The Institute of Scientific and Technical Communicators (ISTC) is the UK's largest professional association for those involved in technical communication and information design. It encourages professional education and standards, provides guidance about the value of using professional communicators, and provides research resources and networking opportunities for its members and affiliates.

==History==
The ISTC as it is today was created in 1972 from an amalgamation of three associations: the Presentation of Technical Information Group (founded in 1948), the Technical Publications Association and the Institute of Technical Publicity & Publications.

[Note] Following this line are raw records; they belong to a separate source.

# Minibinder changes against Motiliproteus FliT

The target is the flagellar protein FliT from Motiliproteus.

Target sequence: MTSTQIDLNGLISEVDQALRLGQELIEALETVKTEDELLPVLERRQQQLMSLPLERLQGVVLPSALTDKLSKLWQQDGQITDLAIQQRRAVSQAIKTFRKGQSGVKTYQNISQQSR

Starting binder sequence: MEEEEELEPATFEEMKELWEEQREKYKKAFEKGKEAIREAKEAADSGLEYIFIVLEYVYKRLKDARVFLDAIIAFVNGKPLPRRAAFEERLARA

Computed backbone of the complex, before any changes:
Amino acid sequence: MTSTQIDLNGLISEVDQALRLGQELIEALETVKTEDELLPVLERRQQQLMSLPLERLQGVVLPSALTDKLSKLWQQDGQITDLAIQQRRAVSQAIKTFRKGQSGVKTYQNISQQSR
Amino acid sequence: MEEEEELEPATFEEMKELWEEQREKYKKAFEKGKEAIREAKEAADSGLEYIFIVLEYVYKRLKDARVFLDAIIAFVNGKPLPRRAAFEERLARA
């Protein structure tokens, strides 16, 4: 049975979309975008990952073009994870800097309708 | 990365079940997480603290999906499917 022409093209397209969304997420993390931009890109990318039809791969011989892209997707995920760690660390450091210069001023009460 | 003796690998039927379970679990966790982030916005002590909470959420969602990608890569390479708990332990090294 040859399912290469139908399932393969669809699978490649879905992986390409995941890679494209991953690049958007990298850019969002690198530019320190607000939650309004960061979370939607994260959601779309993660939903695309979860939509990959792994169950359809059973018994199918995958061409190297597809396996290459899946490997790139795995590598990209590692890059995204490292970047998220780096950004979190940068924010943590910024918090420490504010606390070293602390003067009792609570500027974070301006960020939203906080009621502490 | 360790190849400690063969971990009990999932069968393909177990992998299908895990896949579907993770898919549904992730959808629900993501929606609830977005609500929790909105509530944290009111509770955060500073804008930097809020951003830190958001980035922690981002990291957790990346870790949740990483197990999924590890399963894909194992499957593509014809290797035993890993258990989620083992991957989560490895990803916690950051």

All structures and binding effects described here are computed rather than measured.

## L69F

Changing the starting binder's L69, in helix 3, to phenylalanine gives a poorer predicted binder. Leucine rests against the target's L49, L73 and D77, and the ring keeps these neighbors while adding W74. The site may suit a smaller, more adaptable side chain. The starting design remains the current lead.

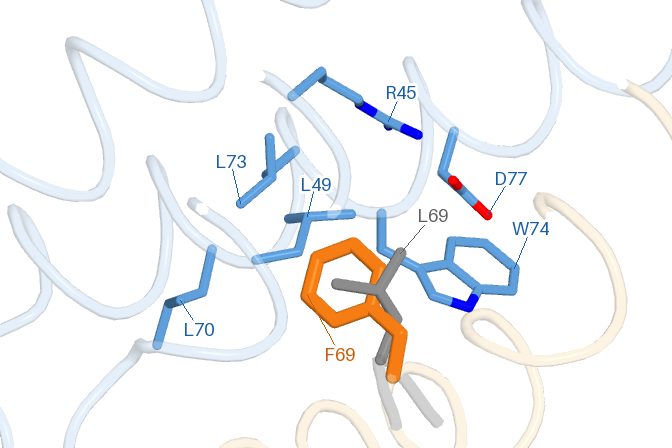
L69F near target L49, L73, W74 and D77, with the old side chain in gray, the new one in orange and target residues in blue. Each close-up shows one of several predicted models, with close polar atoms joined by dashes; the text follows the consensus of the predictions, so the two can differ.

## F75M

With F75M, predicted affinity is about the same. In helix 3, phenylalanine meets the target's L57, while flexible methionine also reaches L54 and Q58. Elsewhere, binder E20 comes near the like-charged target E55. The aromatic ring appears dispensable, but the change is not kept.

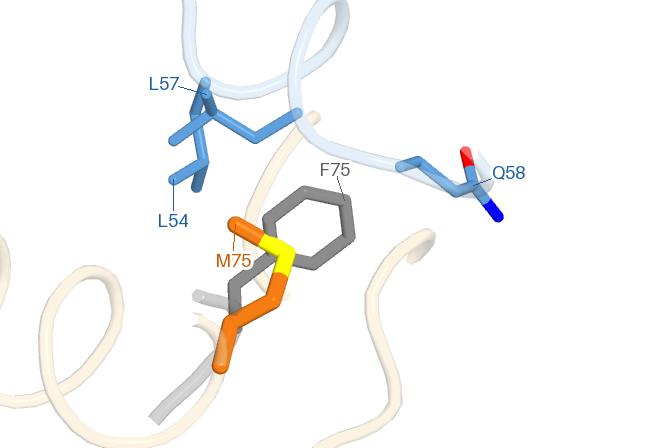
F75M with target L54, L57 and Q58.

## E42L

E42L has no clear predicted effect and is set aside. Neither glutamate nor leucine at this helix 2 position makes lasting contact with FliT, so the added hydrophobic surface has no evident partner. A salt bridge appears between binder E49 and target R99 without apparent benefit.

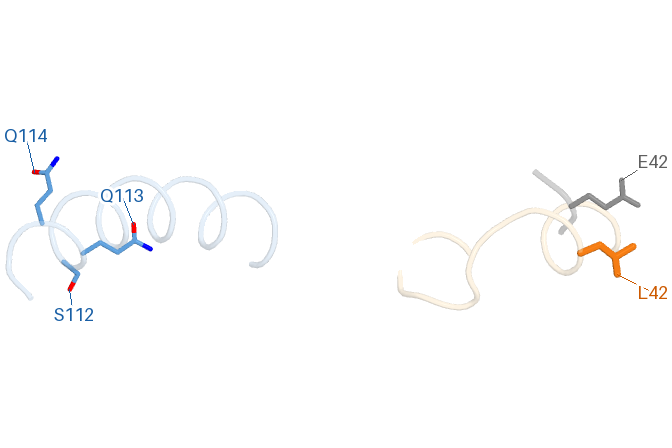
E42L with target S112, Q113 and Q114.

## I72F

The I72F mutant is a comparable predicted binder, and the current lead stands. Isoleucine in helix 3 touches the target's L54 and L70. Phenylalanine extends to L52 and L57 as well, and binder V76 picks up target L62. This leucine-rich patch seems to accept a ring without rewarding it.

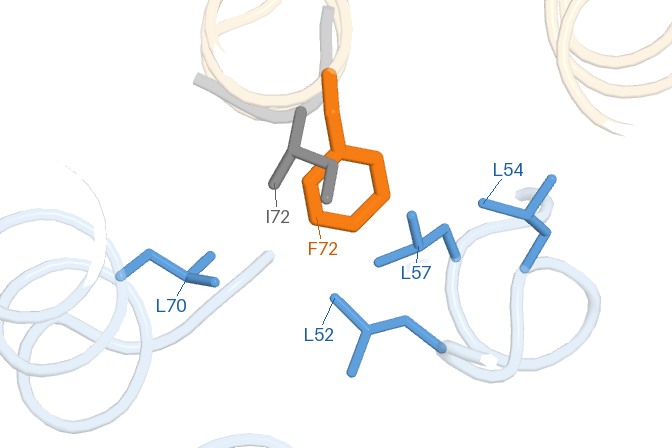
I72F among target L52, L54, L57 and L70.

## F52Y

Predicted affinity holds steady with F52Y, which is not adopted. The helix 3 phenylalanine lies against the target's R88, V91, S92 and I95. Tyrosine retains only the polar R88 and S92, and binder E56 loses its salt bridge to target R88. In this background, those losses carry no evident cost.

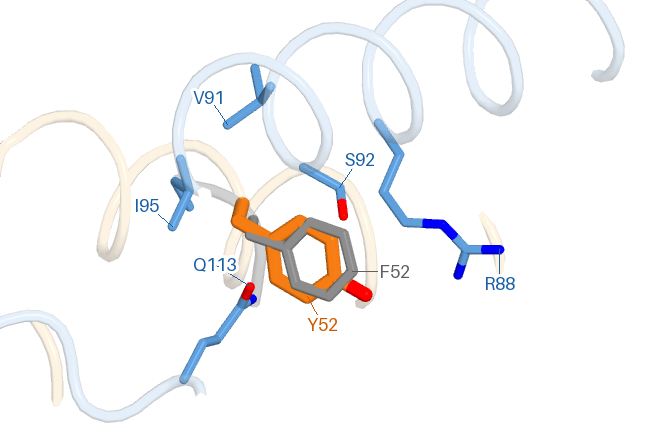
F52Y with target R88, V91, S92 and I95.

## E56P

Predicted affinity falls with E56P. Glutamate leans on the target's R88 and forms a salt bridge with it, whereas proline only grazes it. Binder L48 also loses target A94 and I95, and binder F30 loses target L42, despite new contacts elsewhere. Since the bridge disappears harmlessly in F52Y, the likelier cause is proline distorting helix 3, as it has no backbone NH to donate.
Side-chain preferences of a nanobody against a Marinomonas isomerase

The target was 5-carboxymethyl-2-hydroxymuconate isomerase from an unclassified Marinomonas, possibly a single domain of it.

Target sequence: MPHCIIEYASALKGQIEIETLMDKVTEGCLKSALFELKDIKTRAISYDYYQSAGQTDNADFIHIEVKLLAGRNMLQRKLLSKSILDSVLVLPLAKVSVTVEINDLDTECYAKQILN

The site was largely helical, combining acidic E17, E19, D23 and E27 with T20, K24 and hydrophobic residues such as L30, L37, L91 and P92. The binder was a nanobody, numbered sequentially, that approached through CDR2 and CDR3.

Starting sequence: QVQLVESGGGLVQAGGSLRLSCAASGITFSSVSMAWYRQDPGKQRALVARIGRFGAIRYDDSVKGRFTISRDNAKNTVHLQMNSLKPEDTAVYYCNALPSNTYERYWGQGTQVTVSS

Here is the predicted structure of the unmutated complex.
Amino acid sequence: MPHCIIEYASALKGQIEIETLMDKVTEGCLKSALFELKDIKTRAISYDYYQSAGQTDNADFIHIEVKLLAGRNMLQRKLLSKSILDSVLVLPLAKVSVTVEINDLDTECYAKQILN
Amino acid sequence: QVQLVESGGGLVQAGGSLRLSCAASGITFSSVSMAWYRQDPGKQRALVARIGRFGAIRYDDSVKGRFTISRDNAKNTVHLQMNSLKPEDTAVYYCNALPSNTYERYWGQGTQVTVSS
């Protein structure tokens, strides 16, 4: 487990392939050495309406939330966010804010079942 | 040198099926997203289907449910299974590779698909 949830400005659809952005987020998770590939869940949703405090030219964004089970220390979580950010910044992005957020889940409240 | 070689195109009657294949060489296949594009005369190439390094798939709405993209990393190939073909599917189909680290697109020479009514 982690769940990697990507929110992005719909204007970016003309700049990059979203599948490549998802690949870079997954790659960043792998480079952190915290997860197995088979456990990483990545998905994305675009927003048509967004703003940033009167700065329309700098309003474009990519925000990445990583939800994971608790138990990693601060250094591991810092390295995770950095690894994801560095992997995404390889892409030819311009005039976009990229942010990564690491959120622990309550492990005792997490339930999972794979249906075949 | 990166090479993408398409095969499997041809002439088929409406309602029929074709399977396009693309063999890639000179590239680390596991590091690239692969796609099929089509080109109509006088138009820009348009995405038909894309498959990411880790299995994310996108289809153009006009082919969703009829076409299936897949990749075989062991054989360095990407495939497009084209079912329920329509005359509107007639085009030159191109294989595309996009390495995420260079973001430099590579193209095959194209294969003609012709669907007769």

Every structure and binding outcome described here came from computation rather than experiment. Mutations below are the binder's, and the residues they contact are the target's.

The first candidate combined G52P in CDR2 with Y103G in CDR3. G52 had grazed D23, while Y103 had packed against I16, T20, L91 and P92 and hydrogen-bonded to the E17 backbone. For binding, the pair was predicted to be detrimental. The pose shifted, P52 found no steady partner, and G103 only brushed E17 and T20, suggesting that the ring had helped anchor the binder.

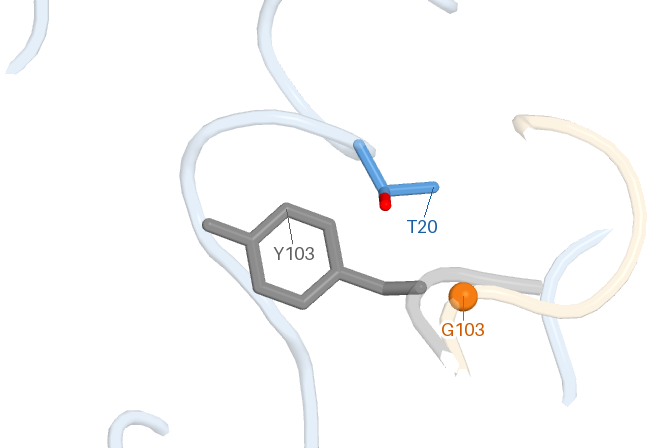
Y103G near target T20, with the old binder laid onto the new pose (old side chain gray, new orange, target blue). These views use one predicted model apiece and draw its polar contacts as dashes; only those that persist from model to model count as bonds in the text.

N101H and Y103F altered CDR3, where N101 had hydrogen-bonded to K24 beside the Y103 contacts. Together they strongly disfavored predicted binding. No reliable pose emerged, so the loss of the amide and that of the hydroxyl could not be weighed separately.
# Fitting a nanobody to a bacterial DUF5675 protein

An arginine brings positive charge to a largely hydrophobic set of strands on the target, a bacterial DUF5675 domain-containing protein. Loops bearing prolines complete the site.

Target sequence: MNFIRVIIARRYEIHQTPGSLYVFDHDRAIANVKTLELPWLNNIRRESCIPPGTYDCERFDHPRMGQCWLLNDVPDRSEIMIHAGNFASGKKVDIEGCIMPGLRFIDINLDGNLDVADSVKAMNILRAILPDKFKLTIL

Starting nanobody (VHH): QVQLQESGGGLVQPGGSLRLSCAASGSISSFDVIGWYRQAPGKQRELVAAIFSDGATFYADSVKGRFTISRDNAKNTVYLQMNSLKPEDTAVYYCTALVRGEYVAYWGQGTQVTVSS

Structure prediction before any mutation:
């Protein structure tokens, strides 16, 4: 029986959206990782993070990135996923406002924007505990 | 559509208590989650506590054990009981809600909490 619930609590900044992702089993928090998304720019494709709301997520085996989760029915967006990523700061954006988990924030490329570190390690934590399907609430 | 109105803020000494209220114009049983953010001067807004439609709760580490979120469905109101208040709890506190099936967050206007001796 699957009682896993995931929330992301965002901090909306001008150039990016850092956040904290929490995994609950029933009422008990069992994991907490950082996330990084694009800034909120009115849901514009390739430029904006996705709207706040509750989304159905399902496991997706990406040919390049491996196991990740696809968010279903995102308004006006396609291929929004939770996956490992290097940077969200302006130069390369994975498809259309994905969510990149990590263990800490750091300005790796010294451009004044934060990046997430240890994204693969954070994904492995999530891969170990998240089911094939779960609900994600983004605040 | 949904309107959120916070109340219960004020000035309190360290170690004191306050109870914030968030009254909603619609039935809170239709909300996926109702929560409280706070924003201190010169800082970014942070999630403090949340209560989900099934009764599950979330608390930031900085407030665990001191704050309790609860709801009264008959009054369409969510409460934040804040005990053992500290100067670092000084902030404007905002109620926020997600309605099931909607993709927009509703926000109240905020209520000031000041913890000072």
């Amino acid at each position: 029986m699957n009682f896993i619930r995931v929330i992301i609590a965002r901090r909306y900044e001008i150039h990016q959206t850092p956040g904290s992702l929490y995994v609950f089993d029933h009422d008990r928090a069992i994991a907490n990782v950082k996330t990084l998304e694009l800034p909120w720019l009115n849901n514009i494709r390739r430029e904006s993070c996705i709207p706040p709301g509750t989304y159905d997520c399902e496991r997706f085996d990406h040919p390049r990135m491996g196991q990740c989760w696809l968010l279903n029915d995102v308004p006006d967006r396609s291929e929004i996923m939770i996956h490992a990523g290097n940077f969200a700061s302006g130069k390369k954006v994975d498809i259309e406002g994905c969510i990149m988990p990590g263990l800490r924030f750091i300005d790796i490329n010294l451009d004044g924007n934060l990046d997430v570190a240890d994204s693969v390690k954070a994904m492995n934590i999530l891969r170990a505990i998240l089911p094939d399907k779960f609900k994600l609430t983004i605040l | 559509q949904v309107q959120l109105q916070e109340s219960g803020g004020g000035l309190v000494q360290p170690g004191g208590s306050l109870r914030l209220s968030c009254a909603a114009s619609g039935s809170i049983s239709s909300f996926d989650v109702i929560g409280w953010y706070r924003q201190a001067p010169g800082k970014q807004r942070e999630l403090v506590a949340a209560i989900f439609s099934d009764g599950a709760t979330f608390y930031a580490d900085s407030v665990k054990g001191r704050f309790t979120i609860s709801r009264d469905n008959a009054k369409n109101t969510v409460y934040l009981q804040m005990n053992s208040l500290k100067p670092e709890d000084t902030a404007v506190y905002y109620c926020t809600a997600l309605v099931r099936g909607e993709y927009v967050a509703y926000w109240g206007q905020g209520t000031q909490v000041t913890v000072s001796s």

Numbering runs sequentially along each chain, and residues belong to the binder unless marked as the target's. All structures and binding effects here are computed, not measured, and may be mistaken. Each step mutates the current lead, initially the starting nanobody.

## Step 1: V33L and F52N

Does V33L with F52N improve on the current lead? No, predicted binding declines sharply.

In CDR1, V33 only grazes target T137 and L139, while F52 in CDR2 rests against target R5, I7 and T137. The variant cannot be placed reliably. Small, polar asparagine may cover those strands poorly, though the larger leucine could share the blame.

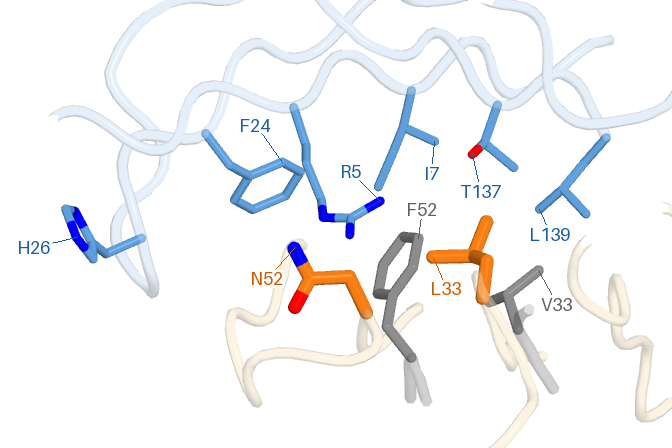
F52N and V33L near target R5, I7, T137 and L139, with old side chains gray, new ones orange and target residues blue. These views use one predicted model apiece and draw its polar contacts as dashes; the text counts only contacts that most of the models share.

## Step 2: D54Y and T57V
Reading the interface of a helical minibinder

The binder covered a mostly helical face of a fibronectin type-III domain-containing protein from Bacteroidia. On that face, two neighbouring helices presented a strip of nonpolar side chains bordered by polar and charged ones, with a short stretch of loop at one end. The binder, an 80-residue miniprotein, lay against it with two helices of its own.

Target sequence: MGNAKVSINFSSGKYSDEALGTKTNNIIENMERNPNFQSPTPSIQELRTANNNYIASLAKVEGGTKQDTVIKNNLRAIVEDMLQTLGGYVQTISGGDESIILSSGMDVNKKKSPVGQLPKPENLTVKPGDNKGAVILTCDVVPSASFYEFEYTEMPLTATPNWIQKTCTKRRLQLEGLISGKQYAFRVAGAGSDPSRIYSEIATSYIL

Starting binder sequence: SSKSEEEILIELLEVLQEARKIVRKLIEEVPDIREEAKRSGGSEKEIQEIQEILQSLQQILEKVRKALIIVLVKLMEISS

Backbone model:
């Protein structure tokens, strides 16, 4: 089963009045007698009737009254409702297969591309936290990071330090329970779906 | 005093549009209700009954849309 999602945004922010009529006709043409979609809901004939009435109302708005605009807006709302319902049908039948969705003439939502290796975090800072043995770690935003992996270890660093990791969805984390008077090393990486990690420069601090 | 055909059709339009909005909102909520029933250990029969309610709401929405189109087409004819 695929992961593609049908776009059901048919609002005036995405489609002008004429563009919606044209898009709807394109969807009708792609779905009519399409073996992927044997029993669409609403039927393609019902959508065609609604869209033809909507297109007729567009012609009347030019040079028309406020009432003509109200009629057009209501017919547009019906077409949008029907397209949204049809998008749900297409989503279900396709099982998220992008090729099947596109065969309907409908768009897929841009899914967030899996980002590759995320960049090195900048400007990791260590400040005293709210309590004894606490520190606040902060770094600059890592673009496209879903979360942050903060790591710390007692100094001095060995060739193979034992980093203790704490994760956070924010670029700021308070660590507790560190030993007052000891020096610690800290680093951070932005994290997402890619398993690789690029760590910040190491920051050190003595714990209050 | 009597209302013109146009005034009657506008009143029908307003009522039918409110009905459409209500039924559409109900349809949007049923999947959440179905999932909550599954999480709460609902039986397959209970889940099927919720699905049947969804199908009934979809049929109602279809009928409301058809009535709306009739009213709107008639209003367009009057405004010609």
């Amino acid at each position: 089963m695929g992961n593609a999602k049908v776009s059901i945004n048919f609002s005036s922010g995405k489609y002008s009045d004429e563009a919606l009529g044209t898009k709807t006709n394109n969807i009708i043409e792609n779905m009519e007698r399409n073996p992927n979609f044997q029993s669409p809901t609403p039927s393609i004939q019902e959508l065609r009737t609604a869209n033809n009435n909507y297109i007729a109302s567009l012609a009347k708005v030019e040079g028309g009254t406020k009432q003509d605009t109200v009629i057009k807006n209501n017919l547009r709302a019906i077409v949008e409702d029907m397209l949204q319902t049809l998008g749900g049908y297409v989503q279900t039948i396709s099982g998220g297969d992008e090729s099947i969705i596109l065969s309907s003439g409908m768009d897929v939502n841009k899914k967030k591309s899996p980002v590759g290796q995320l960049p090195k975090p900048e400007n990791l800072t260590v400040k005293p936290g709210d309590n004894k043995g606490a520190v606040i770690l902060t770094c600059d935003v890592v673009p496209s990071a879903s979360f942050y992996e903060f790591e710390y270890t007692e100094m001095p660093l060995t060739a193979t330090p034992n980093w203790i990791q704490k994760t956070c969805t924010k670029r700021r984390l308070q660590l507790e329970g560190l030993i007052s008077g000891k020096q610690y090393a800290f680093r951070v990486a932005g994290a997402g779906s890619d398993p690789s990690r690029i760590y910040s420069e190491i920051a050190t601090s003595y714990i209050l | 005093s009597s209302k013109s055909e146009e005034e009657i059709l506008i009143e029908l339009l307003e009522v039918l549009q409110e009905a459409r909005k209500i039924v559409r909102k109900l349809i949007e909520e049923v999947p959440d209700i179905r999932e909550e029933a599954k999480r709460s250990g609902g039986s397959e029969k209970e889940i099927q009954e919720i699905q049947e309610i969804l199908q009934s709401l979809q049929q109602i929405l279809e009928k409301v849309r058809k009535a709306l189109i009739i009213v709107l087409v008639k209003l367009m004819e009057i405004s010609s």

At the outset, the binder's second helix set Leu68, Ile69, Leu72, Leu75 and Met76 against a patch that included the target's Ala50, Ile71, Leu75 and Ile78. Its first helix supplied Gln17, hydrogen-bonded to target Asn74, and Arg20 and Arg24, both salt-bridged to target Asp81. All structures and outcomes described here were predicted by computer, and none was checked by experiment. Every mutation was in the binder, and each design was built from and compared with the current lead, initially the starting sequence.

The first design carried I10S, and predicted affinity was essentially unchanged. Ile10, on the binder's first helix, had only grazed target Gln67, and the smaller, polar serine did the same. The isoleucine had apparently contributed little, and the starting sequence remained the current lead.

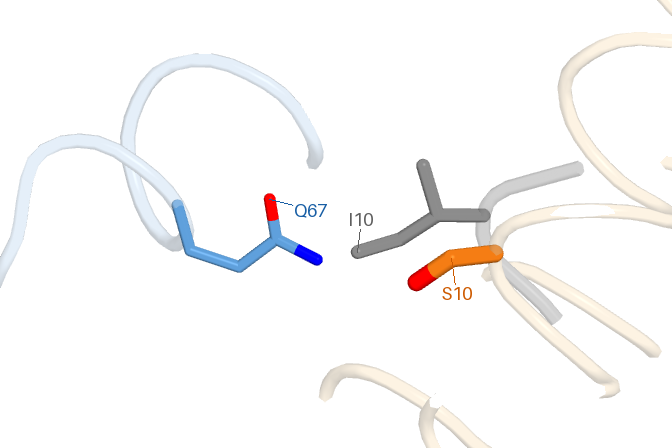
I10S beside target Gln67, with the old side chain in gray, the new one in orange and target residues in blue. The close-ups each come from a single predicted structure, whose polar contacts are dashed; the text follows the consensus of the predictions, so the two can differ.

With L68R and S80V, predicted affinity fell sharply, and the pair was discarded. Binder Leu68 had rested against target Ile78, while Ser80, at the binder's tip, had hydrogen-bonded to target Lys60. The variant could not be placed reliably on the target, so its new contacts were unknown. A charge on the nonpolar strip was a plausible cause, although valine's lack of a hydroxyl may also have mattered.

The institute was incorporated as a limited company on 19 July 1972.

Presidents of the ISTC
- 2021-2025: Linda Robins
- 2017-2020: Carol Leahy
- 2014-2017: Alison Peck
- 2010-2014: Paul Ballard
- 2007–2010: Simon Butler
- 2002-2007: Gavin Ireland
- 2000-2002: Iain Wright
- 1998-2000: Anke Harris
- 1996-1998: Gerry Gentle
- 1995-1996: Dave Griffiths
- 1993-1995: Peter Greenfield
- 1991-1993: Ray Green
- 1988-1991: Dennis Reeder
- 1985-1988: Ray Burgess
- 1982-1985: Ted (E N) White
- 1980-1982: J D McIntosh
- 1978-1980: Allen Finch
- 1976-1978: Graham (R G) Martyr
- 1972-1976: Major Horace Hockley

==Governance==
The ISTC is managed by its council, with day-to-day running handled by a professional administration company. Members have the opportunity to contribute their ideas, skills and time to specific Steering Groups and can stand for Council.

The ISTC is a member of the Professional Associations Research Network (PARN). This organisation provides a network for professional bodies and offers services and events on subjects such as governance, Continuing Professional Development, ethics and standards, and member relations. The ISTC was one of the sponsors of a project in 2006 to explore the issues affecting professional associations as they grow.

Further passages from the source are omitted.